Fonts to use: Helvetica, Futura, Bauer Bodoni.
Leading colors: Orange, green, yellow, light blue. Don’t be afraid of using saturated hues.
Popular graphic elements: Wallpaper-like patterns, icons, illustrations, ribbons.
Visual motifs: Home appliances and interior decor, smiling faces, futuristic transportation methods.
Where to find inspiration: Mad Men episodes, 1960s cookbooks.
The pop art style
What is it: Pop art mixes shock value with playfulness. Unlike the previous styles explored here, this one is less interested in pleasing and more in creating a fuss. It’s deliberately messy and never takes itself too seriously. Oh, and it’s one of the hottest web design trends you’ll see this year.
Fonts to use: Bubble Gum, Cooper Black, Baby Teeth.
Leading colors: All flashy and strong colors are welcome here, and the more you mix the better.
Popular graphic elements: Cartoonish illustrations, combinations of printed and hand-drawn elements, bright color backgrounds.
Visual motifs: Edgy and cheeky images, dots as a visible texture (inspired by Roy Lichtenstein), celebrities.
Where to find inspiration: Old comic books, and, of course, the works of Andy Warhol.
What is it: It’s time to get groovy! Your website is transitioning into a dance floor surrounded by shining lights and filled with motion. The disco style is very effective in creating an uplifting mood. It’s expressive, fun, and can be simultaneously jolty and smooth.
Fonts to use: Optex, Stripes, Flash, Chalet 1970.
Leading colors: Lots! Combine stark bright colors on a black background to make them really pop. Metallic shades work great here, too.
Popular graphic elements: Shapes, wavy vectors, a crowded layout with relatively little “white space” (but keep the site readable and navigable!)
Visual motifs: Glitter, pixelated chromatics, platform shoes, disco balls, of course :)
Where to find inspiration: Disco hits music videos, album covers.
1980s, no regrets
What is it: Often referred to as “the ugliest decade,” now the 1980s are finally coming back. The 80s style is known for being over the top, but that’s exactly what it tries to be. Perm hairstyles that block everyone’s view, tacky tropical-themed bars, couches with a floral pattern that you can’t look away from – the 1980s gave us all of that and they are not apologizing for it!

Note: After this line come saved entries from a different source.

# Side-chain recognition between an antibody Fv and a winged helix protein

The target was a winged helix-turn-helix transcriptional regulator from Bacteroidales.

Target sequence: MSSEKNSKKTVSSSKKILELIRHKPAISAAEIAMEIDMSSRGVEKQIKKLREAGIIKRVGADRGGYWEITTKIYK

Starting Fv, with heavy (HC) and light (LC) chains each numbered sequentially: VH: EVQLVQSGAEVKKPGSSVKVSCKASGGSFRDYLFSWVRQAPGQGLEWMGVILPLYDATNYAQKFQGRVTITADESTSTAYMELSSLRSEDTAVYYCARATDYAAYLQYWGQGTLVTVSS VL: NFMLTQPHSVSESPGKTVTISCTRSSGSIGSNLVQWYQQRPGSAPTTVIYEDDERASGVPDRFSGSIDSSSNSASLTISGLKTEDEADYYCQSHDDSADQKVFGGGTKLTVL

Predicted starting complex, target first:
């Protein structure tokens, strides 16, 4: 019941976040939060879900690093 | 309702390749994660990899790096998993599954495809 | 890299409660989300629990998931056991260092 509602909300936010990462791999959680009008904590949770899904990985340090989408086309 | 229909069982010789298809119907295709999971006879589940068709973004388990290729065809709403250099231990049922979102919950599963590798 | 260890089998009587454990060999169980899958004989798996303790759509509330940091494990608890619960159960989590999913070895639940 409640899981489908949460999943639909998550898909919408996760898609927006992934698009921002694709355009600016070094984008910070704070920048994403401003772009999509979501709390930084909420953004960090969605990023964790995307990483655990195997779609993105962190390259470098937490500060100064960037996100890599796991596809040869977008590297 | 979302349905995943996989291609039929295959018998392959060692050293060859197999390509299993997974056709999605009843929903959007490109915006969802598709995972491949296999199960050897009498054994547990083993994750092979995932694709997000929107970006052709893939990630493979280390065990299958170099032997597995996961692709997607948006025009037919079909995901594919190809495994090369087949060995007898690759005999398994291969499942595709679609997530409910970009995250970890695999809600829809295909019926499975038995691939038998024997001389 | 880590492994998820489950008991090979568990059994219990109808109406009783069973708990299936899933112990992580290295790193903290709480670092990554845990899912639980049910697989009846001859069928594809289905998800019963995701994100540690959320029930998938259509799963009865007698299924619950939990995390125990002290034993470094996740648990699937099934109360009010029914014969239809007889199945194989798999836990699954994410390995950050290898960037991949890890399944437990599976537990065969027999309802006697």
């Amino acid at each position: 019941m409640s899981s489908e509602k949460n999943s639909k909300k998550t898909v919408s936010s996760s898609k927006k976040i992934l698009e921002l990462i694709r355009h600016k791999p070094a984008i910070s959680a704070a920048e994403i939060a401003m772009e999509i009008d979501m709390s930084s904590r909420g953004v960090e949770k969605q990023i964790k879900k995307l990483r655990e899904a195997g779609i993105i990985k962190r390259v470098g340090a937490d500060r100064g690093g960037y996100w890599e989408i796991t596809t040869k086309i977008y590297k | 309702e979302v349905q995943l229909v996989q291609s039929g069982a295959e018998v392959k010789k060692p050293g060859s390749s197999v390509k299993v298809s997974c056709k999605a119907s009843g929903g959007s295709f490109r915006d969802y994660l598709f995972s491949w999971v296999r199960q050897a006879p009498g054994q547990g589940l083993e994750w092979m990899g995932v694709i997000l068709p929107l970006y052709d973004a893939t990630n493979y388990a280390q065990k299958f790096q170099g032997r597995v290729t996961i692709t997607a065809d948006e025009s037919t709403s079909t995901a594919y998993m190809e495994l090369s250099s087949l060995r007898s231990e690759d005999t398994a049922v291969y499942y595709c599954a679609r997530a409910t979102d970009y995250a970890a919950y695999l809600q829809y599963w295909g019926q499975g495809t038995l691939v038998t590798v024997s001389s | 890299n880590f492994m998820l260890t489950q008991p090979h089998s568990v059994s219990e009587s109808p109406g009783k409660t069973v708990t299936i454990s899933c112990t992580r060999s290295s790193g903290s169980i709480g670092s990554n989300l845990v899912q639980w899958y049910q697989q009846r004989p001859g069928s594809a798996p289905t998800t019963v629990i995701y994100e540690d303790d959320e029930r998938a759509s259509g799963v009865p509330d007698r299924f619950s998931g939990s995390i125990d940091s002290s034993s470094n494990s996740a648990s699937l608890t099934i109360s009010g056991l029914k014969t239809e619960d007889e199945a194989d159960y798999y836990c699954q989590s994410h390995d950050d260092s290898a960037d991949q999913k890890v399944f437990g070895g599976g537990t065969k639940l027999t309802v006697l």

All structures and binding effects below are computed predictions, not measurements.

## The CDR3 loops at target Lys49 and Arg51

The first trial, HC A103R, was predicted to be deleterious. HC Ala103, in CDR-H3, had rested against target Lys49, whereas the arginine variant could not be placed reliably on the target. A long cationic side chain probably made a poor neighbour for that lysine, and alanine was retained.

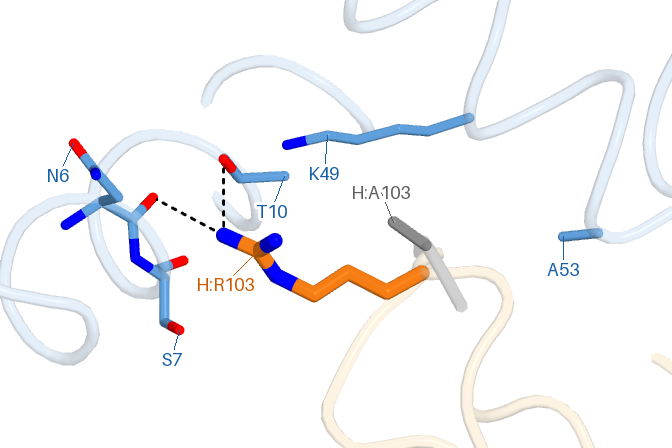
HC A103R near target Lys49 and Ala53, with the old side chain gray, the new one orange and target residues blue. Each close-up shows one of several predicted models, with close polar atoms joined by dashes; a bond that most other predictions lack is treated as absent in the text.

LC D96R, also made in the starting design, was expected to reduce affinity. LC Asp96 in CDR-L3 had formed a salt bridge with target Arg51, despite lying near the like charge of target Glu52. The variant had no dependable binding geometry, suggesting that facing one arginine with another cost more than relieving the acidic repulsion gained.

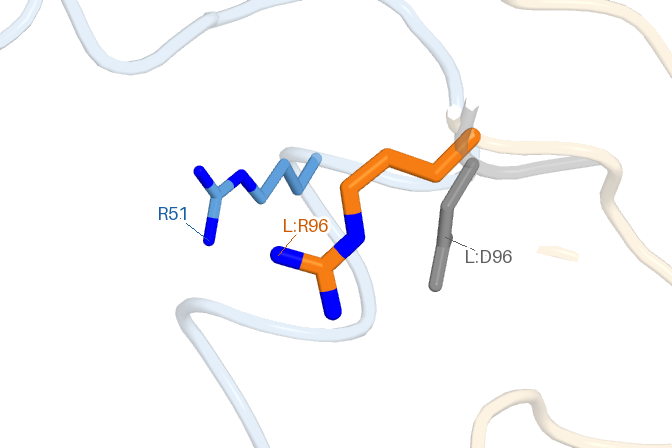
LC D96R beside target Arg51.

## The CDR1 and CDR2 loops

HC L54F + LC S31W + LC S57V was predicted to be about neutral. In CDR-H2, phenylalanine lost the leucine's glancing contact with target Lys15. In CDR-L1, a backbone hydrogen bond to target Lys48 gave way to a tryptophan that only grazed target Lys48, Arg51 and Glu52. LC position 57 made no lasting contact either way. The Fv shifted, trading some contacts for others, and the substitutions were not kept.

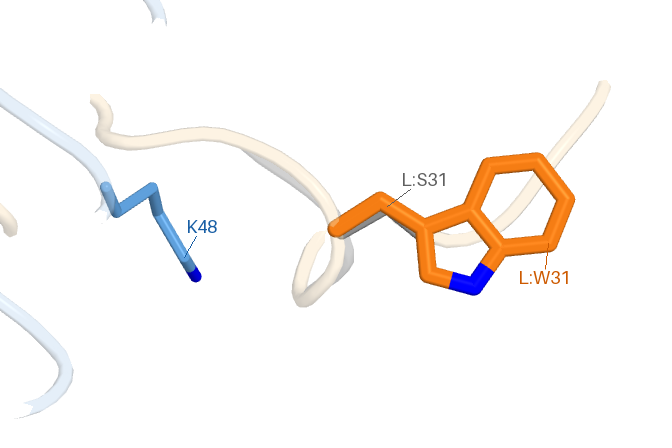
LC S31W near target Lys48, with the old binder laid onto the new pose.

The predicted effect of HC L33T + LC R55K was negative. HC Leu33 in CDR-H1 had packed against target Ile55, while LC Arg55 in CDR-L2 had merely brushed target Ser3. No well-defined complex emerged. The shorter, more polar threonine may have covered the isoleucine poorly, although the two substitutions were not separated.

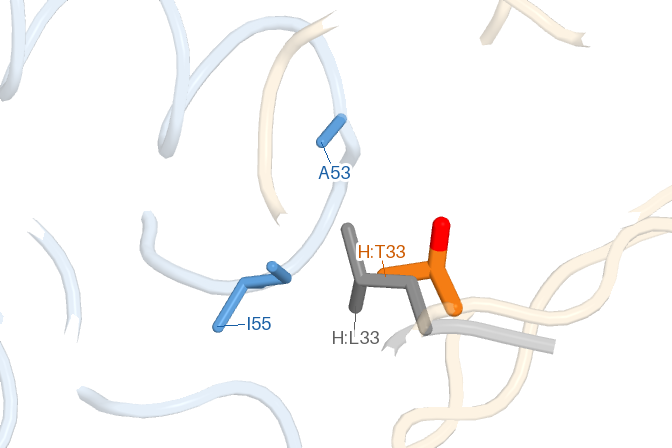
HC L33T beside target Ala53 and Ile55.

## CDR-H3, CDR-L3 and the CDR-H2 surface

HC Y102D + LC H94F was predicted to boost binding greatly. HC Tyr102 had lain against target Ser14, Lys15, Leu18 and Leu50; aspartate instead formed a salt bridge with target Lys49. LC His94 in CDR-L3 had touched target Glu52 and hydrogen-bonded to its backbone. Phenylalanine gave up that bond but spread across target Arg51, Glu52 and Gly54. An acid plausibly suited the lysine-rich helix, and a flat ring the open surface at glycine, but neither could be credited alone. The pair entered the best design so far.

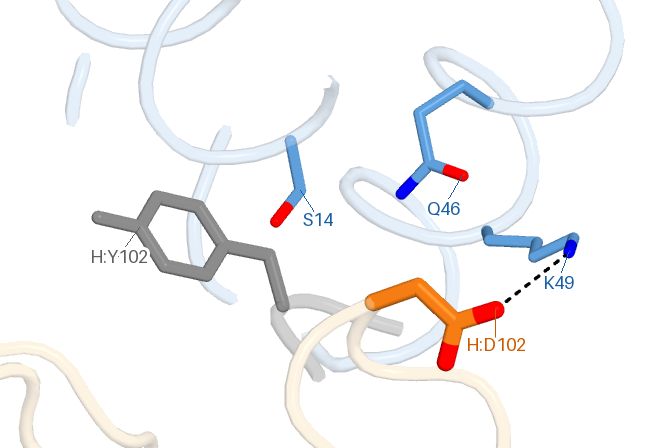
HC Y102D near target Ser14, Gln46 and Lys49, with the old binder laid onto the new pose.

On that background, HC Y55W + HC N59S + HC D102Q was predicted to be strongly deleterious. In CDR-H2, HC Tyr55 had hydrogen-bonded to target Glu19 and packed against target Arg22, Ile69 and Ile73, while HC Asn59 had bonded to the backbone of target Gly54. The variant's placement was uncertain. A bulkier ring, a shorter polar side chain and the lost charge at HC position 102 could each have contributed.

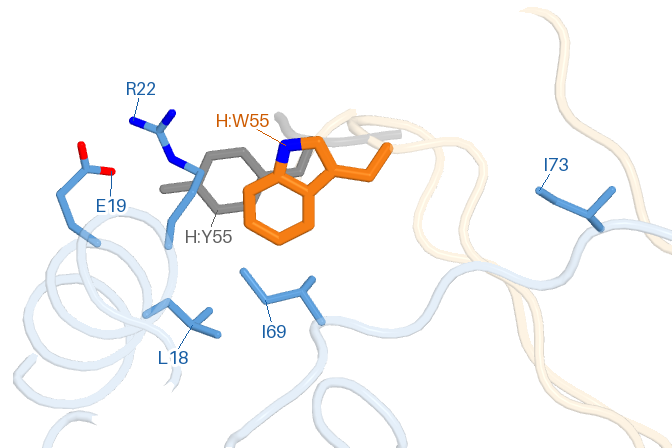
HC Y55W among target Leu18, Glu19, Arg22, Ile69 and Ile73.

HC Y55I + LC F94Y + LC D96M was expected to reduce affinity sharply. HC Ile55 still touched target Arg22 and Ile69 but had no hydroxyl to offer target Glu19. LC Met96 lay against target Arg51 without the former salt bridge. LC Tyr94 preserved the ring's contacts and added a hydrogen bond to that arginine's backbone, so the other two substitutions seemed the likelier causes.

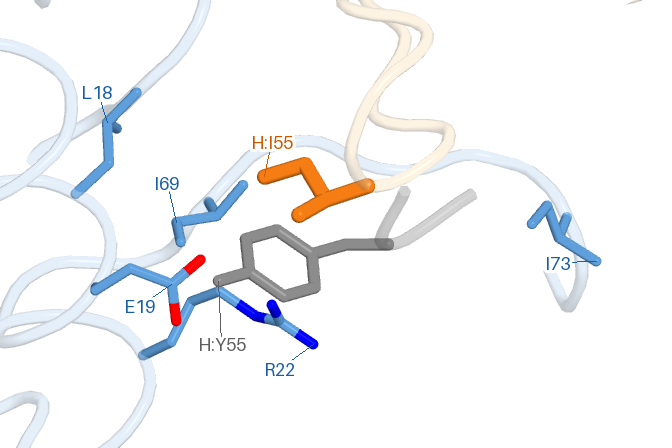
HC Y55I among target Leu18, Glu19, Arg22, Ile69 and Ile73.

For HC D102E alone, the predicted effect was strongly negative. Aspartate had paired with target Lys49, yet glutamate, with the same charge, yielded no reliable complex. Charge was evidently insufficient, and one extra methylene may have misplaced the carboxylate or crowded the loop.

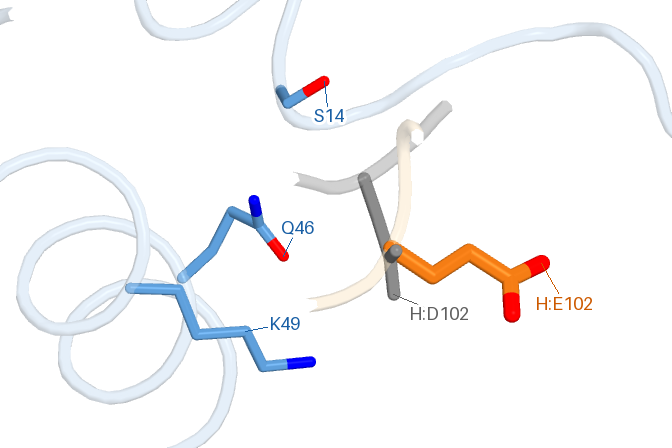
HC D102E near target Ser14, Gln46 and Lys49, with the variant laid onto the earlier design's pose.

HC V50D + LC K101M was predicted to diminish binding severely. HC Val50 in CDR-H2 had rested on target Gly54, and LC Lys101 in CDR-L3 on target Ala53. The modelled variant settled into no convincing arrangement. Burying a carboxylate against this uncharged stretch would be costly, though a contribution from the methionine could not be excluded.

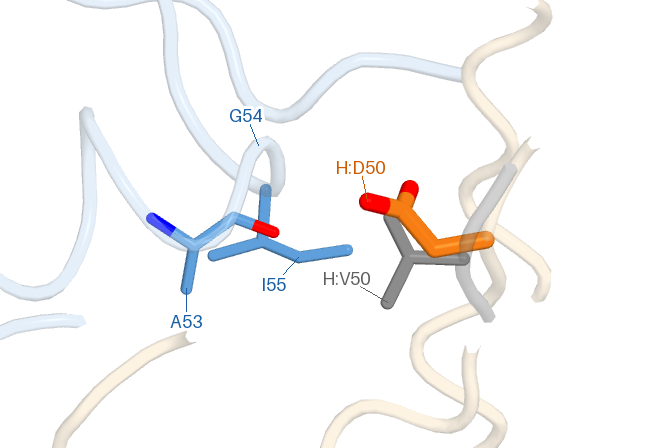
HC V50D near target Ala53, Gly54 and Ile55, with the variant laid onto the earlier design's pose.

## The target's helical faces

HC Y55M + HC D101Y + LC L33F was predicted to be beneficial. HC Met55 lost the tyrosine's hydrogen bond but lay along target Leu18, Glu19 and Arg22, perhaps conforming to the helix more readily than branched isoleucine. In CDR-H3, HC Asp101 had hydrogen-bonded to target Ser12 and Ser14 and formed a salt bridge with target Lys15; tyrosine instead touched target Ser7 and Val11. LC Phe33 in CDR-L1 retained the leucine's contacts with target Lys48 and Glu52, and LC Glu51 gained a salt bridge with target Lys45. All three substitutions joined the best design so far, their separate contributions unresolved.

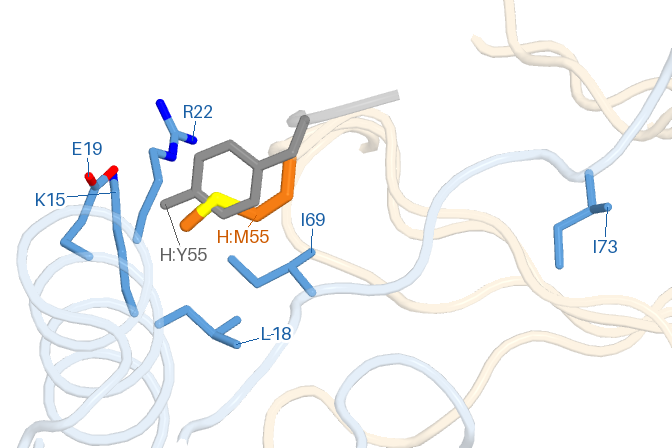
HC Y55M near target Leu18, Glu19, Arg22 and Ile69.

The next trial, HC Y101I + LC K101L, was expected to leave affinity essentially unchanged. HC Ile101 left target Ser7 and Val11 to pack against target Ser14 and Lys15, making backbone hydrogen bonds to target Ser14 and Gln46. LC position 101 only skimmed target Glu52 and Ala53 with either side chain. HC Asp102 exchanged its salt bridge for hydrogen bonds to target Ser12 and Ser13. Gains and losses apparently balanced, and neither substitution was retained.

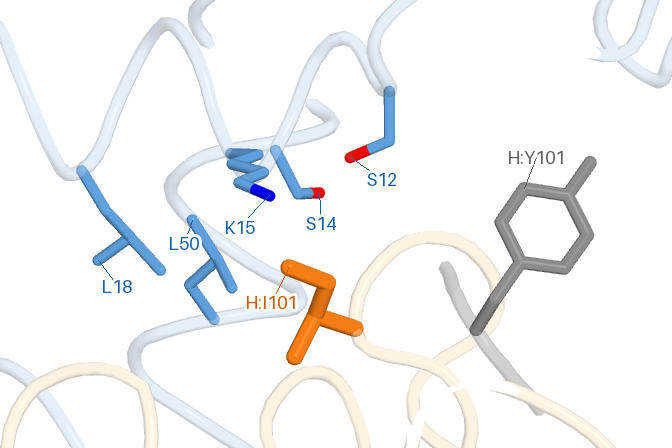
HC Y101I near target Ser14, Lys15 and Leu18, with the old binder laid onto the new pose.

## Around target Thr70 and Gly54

Fonts to use: Usually a major design “don’t,” mixing more than two fonts is actually a common trait in 1980s graphics. Try fonts like New Alphabet, Catalogue, Gridnik.
Leading colors: Neon purples, pinks, yellows and greens.
Popular graphic elements: Icons, badges, triangles, grid-like backgrounds.
Visual motifs: Sci-fi (like the original Tron movies), lots of zebras, zig-zag and spirals patterns, palm trees.
Where to find inspiration: The Memphis Design school, classic video games, early-career Madonna and Cyndi Lauper.